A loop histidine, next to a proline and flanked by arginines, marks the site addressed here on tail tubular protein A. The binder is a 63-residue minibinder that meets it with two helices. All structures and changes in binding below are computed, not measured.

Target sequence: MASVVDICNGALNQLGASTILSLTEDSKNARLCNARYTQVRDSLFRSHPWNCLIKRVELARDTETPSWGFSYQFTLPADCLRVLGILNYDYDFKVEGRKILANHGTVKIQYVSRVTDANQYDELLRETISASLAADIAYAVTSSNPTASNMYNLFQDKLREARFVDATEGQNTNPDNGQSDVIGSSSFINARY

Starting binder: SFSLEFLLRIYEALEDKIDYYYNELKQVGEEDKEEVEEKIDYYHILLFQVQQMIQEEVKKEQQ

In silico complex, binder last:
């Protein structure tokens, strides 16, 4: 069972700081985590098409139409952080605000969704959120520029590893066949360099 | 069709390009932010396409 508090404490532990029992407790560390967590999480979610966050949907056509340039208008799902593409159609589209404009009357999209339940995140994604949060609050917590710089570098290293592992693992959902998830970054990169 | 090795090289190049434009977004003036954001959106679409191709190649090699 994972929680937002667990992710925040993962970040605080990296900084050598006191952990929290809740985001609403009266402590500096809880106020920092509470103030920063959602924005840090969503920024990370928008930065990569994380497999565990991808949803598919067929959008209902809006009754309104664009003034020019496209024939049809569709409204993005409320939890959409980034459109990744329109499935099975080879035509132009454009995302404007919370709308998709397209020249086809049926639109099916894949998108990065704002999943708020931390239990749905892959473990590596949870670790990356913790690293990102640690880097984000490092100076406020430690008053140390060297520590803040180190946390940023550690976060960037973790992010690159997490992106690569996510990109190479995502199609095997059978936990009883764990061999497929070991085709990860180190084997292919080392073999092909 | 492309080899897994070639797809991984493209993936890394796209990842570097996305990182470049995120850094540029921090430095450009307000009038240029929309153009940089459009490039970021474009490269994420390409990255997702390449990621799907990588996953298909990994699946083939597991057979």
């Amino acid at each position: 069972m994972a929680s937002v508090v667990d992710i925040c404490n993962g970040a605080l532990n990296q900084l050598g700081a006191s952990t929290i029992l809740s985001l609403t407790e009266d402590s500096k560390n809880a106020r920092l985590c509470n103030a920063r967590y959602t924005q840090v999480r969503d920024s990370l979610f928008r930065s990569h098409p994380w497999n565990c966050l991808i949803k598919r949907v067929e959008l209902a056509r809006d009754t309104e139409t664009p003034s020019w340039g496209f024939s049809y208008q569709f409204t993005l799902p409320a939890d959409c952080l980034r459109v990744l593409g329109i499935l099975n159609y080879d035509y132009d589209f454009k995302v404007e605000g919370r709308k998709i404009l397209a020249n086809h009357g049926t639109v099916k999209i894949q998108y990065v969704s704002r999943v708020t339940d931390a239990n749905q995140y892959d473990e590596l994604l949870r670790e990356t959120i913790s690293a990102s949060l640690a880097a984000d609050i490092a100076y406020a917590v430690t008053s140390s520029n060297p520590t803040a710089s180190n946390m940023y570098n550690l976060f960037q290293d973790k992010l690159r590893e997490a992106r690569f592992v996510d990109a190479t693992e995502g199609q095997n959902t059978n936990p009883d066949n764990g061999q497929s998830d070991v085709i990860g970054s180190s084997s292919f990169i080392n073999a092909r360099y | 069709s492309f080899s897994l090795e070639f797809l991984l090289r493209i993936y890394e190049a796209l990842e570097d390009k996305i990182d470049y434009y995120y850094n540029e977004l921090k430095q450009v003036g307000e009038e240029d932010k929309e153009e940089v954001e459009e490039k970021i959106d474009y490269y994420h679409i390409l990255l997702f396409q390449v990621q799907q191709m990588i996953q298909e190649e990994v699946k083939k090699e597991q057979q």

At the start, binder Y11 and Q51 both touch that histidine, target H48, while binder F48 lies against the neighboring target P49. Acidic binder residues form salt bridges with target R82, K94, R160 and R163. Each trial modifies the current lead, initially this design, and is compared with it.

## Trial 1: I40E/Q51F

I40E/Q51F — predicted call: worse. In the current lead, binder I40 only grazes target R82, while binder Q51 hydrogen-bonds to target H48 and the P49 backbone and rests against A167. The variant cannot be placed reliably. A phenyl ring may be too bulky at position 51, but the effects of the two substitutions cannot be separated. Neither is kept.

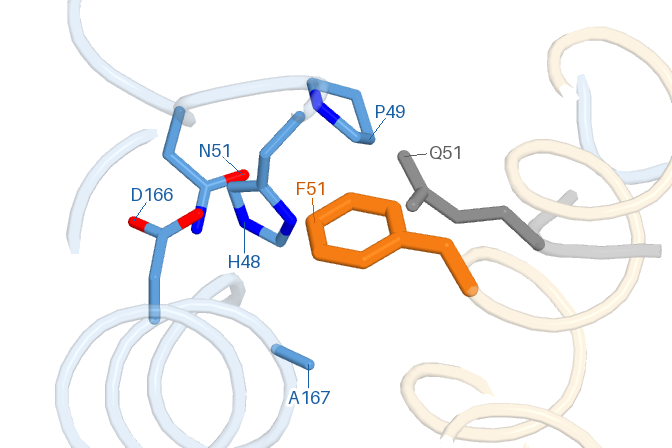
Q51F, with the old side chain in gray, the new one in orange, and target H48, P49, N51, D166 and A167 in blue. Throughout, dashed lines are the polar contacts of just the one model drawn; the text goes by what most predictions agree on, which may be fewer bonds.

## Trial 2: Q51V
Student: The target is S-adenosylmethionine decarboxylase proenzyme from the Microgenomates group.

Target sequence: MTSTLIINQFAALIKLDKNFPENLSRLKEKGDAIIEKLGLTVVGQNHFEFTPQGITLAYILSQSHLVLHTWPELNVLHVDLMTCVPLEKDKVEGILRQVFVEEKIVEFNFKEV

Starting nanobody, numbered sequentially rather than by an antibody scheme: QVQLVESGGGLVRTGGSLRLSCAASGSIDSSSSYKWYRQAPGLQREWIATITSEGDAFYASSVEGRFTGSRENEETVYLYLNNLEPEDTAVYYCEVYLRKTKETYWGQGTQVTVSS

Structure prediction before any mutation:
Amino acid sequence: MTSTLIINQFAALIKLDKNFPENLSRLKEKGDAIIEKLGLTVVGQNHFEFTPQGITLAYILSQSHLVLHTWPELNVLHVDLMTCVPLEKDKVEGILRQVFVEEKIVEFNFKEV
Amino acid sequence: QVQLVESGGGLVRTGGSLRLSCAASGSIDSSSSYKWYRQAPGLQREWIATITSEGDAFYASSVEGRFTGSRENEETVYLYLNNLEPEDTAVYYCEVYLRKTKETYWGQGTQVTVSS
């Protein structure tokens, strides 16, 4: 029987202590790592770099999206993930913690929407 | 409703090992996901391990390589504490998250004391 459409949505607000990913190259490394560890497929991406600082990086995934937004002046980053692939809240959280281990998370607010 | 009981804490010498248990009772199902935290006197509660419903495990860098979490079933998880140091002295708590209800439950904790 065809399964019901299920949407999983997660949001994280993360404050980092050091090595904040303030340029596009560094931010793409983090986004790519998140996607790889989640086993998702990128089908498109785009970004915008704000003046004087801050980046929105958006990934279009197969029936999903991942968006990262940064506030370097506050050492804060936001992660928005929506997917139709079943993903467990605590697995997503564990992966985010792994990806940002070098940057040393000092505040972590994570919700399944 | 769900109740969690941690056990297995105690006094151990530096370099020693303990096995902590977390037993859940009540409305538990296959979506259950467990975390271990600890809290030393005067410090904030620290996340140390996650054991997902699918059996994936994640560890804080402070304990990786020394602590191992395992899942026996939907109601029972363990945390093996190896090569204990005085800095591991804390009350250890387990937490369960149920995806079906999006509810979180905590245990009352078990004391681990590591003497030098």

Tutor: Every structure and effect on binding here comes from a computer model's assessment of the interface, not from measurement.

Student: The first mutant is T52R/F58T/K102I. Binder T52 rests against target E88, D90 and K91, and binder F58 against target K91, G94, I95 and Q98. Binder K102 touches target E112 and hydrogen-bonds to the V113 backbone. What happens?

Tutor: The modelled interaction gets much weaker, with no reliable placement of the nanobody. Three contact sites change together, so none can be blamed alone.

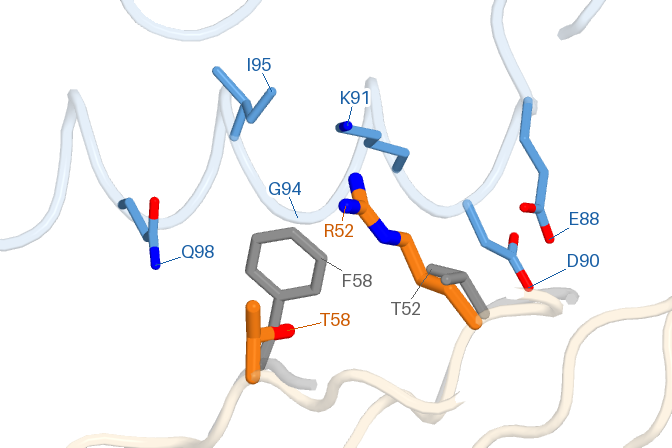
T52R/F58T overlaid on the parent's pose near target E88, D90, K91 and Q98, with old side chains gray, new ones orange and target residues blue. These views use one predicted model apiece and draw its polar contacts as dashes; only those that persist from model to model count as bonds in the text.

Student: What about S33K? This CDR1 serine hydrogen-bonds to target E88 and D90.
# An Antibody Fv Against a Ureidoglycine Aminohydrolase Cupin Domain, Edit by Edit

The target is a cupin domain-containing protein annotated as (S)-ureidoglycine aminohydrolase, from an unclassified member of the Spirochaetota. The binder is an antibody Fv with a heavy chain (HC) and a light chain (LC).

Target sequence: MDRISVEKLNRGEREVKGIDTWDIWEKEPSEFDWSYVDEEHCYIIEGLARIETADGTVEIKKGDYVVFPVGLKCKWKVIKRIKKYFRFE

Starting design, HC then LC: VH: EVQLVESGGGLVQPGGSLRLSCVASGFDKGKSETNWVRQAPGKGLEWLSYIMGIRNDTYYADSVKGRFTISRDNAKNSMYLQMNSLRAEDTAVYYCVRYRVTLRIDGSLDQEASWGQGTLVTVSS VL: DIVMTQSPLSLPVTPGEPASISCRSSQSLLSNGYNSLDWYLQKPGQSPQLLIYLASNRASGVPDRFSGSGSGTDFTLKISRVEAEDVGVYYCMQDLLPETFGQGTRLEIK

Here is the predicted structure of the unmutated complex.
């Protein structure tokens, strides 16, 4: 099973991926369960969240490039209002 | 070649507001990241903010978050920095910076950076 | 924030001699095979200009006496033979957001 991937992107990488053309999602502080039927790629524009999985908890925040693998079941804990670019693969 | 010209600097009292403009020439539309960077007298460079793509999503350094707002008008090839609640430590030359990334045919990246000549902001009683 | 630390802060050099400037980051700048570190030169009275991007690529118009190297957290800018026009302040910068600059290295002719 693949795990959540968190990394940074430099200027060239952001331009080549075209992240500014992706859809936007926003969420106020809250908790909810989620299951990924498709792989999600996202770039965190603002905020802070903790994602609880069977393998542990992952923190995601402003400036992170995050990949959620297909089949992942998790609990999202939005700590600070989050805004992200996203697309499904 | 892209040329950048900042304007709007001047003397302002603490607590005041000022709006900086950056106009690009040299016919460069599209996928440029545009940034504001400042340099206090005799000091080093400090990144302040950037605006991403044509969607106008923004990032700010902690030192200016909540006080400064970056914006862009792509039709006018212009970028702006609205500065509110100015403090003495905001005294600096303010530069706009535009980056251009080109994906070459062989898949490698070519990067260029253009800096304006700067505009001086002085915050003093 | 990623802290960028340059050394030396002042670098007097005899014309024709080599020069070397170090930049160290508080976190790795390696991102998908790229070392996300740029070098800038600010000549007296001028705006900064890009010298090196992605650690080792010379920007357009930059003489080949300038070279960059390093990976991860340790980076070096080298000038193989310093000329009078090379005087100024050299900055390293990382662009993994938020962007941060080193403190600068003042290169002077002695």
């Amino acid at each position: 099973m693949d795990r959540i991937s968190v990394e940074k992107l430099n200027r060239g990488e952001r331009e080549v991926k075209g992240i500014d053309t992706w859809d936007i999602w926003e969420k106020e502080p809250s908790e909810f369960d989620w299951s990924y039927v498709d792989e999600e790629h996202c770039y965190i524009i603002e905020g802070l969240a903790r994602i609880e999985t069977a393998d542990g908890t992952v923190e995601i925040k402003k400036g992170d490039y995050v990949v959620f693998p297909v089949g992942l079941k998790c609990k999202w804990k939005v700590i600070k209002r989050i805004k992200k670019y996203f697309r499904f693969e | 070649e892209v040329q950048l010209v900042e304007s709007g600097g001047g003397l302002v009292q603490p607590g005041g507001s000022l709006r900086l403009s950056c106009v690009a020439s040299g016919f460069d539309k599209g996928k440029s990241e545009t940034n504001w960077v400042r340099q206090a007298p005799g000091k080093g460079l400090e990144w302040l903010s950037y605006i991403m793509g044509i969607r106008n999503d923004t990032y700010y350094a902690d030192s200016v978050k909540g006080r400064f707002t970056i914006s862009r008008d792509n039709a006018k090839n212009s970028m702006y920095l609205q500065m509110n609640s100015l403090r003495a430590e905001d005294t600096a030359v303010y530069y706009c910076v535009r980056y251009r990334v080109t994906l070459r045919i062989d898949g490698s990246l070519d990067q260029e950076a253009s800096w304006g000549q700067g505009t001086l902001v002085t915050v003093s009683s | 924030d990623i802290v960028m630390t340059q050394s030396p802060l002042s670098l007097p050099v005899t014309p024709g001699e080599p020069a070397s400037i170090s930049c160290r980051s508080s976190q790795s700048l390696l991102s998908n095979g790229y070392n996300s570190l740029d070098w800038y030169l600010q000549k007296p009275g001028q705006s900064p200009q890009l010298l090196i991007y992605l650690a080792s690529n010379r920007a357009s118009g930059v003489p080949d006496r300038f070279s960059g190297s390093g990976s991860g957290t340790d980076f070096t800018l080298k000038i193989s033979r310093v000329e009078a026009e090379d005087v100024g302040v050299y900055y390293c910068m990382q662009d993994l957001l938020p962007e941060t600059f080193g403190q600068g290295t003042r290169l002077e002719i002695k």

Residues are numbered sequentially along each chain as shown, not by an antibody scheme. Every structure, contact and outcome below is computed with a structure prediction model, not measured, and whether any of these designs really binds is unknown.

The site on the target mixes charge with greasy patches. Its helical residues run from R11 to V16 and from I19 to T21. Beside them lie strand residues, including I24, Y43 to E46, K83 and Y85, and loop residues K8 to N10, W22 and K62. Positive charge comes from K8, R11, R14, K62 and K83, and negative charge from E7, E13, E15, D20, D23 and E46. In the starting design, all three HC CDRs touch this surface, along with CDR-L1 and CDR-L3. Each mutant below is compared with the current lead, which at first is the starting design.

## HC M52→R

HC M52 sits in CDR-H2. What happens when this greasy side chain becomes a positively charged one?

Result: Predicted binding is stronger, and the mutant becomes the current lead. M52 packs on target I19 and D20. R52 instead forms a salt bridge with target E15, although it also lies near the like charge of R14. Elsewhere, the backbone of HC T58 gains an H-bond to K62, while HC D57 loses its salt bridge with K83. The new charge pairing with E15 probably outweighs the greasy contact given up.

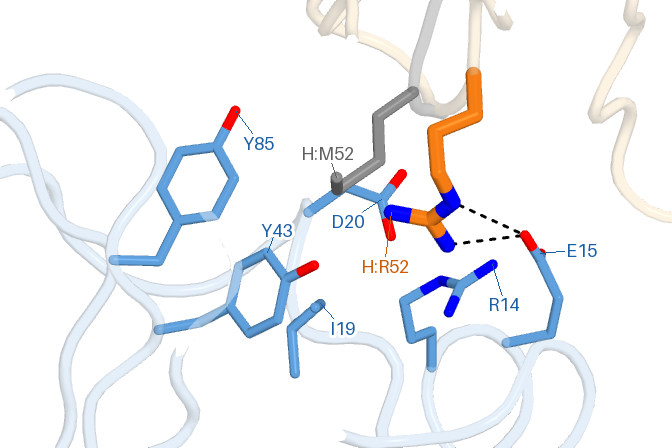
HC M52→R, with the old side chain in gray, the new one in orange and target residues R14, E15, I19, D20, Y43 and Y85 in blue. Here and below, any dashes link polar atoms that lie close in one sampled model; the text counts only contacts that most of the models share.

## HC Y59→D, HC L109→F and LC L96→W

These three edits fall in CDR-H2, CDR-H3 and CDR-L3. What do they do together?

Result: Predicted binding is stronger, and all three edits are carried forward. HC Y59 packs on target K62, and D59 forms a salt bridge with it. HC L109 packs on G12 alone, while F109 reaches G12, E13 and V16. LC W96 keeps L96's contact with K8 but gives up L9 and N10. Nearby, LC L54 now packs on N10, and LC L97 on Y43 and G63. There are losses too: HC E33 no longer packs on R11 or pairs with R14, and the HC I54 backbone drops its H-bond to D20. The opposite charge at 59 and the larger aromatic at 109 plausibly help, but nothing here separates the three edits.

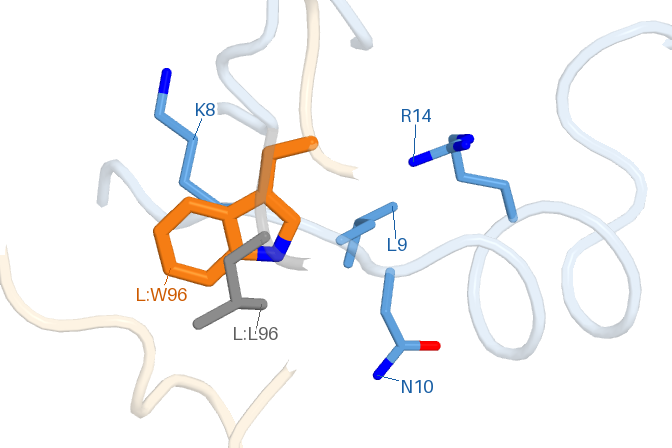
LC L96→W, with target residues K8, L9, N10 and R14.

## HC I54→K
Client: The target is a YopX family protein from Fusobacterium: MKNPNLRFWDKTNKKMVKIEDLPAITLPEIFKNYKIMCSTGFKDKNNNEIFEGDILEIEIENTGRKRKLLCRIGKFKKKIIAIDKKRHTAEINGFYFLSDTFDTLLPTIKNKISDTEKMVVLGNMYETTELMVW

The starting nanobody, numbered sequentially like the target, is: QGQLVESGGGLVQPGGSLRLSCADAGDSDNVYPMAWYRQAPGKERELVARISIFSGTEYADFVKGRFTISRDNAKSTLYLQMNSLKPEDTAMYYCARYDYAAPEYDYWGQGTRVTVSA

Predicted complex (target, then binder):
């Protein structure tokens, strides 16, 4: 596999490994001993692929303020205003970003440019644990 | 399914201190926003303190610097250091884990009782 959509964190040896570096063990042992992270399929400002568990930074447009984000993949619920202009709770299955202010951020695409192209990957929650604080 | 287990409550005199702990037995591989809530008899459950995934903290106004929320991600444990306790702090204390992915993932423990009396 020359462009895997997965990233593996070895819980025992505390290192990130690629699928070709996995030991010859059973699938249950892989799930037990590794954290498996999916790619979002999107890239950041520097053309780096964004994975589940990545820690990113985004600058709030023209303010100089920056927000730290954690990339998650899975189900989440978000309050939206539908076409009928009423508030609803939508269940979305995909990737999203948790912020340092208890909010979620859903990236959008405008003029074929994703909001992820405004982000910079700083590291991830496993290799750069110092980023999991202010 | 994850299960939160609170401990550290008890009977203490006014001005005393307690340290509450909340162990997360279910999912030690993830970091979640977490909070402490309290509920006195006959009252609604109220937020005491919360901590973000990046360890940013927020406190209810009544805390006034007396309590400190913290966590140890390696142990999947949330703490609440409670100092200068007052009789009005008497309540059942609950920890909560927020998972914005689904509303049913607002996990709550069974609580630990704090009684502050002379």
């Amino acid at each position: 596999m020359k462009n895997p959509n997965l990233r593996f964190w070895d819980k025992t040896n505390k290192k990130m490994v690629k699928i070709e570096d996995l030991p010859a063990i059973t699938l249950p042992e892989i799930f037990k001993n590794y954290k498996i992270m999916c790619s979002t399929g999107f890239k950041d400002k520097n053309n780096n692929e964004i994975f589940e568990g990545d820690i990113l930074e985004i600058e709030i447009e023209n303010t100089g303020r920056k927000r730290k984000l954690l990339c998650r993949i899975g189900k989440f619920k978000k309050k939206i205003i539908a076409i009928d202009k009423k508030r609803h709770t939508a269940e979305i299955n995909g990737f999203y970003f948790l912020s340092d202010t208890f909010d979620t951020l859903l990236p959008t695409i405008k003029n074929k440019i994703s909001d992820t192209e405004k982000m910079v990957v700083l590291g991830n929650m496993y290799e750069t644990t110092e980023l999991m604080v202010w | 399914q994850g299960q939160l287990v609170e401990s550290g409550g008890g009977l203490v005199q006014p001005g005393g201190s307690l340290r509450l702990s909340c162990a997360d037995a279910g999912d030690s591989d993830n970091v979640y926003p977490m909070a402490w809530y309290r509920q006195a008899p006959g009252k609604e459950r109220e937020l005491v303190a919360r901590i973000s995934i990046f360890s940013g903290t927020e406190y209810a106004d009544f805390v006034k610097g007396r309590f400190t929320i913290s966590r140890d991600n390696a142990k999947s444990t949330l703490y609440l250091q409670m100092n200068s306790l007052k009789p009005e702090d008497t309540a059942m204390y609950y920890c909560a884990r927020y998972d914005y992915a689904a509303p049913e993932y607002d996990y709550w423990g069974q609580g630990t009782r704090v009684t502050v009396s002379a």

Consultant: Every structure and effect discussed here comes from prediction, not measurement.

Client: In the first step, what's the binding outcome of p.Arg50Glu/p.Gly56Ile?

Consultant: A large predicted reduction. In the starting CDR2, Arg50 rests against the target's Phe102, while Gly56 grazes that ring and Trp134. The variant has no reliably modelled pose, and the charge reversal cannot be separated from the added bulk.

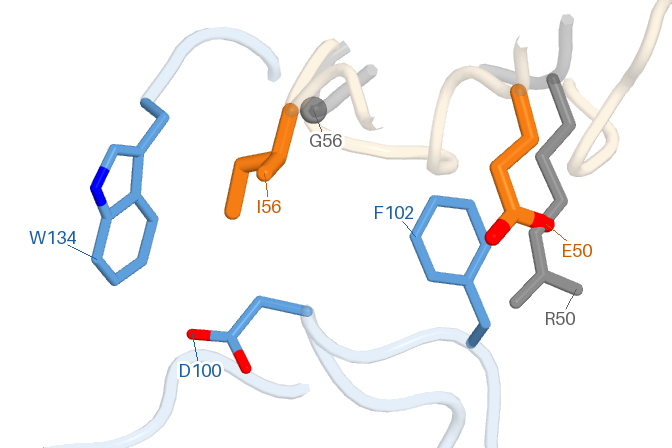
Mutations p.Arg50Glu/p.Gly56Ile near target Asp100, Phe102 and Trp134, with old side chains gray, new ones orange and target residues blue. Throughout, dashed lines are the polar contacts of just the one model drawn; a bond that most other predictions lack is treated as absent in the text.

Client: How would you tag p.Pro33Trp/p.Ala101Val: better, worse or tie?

→ **TASK PROMPT**:
Return each line of the material above that holds the string "Tutor".

→ **EXERCISE OUTPUT**:
Tutor: Every structure and effect on binding here comes from a computer model's assessment of the interface, not from measurement.
Tutor: The modelled interaction gets much weaker, with no reliable placement of the nanobody. Three contact sites change together, so none can be blamed alone.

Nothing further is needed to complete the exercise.